Distinct lack of bargains suggests likes of HSBC and Barclays making more sober assessment of risks than the chancellor
Roll up, roll up, get your state-sponsored 95% loan-to-value mortgages, courtesy of a government that says we must all cure our addiction to debt. Up to £130bn of mortgages can be underwritten, so there should be plenty to go around. Or perhaps not. On day one of the second stage of Help to Buy, it looks as if the banks may be making a more sober assessment of the risks involved in 95% lending than the chancellor.
Look at HSBC. The bank is usually only a reluctant user of lending schemes backed by the government and the Bank of England, so George Osborne could claim a mini-coup in getting it to participate in Help to Buy. But study the detail of HSBC’s announcement. The bank says it made £5bn available this year for mortgages with a loan-to-value ratio of 75% or more; it plans to allocate the same amount in 2014.
The Help to Buy effect is hard to spot there. It is true the initiative will prompt HSBC to offer 95% loans, an increase from the 90% threshold it currently applies. But the actual number of mortgages that would not have been granted by HSBC anyway may turn out to be tiny. The explanation is simple: the bank will still require borrowers to show they could service their mortgage at a 7% rate of interest.
Or look at Barclays. The bank was conspicuous by its absence in the early list of lenders declaring themselves as users of Help to Buy. This may be because Barclays is simply slower than its brethren in making a decision. Alternatively, it may be that Barclays is reluctant, despite Osborne’s offer of a partial state guarantee in exchange for a fee, to enter the higher-risk 95% market it has traditionally avoided.

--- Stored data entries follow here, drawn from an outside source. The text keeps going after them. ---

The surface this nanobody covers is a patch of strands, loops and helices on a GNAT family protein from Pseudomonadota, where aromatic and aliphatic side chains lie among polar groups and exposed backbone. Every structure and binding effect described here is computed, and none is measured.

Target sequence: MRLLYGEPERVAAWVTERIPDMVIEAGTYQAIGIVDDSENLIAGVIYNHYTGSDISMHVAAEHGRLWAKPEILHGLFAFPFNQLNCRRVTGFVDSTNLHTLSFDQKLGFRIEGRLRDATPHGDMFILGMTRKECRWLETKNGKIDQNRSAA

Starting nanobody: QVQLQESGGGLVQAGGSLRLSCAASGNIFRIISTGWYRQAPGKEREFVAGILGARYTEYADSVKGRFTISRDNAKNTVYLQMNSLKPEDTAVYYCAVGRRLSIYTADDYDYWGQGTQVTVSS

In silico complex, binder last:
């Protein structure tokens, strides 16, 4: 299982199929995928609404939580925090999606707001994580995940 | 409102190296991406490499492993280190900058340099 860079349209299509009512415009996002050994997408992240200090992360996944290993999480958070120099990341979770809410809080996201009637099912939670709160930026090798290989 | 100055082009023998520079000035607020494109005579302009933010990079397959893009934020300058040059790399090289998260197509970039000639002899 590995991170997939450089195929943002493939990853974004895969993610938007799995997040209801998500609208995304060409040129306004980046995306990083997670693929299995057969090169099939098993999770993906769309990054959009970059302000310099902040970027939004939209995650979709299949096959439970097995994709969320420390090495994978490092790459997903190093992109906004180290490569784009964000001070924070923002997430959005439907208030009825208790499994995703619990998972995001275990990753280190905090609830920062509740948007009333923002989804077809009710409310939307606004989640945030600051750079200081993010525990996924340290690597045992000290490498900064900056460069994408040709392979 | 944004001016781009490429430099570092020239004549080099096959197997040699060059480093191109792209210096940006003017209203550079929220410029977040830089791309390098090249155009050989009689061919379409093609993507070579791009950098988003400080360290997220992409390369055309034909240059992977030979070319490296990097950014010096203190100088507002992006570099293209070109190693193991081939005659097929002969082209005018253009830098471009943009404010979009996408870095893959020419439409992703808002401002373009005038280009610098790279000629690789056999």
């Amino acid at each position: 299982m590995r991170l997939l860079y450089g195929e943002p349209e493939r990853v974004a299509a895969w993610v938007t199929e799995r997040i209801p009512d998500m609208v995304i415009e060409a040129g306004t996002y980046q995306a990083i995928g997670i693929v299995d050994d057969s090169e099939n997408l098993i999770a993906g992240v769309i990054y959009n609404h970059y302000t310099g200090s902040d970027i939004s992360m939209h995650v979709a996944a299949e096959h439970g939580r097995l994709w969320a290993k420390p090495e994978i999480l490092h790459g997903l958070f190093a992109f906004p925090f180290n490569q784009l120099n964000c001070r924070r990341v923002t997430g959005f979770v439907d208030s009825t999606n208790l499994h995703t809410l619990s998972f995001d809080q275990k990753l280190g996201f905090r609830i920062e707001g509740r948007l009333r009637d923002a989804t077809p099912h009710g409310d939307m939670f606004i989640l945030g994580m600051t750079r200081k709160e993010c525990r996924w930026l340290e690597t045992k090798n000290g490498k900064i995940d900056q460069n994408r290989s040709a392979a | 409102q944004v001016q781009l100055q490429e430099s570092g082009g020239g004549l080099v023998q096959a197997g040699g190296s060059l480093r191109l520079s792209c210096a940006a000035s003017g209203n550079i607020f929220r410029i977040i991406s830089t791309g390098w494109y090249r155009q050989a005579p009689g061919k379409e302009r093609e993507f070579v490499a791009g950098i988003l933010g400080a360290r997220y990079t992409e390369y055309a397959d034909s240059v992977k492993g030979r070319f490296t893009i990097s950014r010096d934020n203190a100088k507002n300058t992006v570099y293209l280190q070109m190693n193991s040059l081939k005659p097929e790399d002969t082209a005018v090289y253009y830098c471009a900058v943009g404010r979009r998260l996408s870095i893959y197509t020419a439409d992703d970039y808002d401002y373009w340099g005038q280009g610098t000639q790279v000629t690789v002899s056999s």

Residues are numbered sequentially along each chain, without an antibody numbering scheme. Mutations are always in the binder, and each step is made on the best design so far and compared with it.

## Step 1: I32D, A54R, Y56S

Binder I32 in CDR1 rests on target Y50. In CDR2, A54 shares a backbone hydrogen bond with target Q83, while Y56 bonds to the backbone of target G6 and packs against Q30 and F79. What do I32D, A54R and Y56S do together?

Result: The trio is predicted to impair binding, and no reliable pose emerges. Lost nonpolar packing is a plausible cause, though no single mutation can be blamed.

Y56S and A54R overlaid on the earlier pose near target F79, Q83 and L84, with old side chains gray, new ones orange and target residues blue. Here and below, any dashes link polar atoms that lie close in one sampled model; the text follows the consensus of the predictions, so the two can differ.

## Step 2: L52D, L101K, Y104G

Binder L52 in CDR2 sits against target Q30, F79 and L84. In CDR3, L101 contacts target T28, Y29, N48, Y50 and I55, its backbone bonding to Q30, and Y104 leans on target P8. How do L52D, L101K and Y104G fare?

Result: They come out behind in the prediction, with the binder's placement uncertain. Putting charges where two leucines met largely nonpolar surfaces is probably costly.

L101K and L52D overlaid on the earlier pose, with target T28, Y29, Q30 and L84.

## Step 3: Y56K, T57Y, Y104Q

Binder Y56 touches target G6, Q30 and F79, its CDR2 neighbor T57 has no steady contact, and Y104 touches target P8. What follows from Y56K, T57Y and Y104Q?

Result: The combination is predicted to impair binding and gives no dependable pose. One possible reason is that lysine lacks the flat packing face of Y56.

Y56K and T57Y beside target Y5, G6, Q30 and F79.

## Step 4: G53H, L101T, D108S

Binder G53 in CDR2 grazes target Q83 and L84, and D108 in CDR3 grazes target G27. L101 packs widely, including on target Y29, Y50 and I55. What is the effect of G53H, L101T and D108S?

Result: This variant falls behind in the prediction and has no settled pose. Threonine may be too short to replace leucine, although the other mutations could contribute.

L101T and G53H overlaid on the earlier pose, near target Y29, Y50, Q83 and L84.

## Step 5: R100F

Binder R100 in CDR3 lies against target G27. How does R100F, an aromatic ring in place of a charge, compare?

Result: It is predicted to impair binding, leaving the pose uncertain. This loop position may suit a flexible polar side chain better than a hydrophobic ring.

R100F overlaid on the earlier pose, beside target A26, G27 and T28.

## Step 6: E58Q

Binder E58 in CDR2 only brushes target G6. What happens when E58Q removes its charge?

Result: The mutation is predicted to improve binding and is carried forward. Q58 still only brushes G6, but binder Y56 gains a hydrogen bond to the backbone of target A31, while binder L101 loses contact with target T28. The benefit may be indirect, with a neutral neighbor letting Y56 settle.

Of course, two big mortgages lenders – Lloyds and Royal Bank of Scotland – announced themselves as adopters of Help to Buy before they had even seen the small-print; but, being partially state-owned, they had no real choice in the matter. The real test of their enthusiasm, though, is the price of their underwritten 95% mortgages, and, on first sight, nobody is offering a bargain. As Patrick Collinson notes, the difference between Halifax’s 5.19% Help to Buy loan with a fee and Yorkshire Bank’s 5.49% without a fee and outside the scheme is about £6 a week.
None of which alters the long-standing view here that Help to Buy, stage two, is economically wrong-headed: as the Treasury select committee says, it is more likely to “raise house prices rather than stimulate new supply”. But it’s also possible that the scheme won’t make much difference.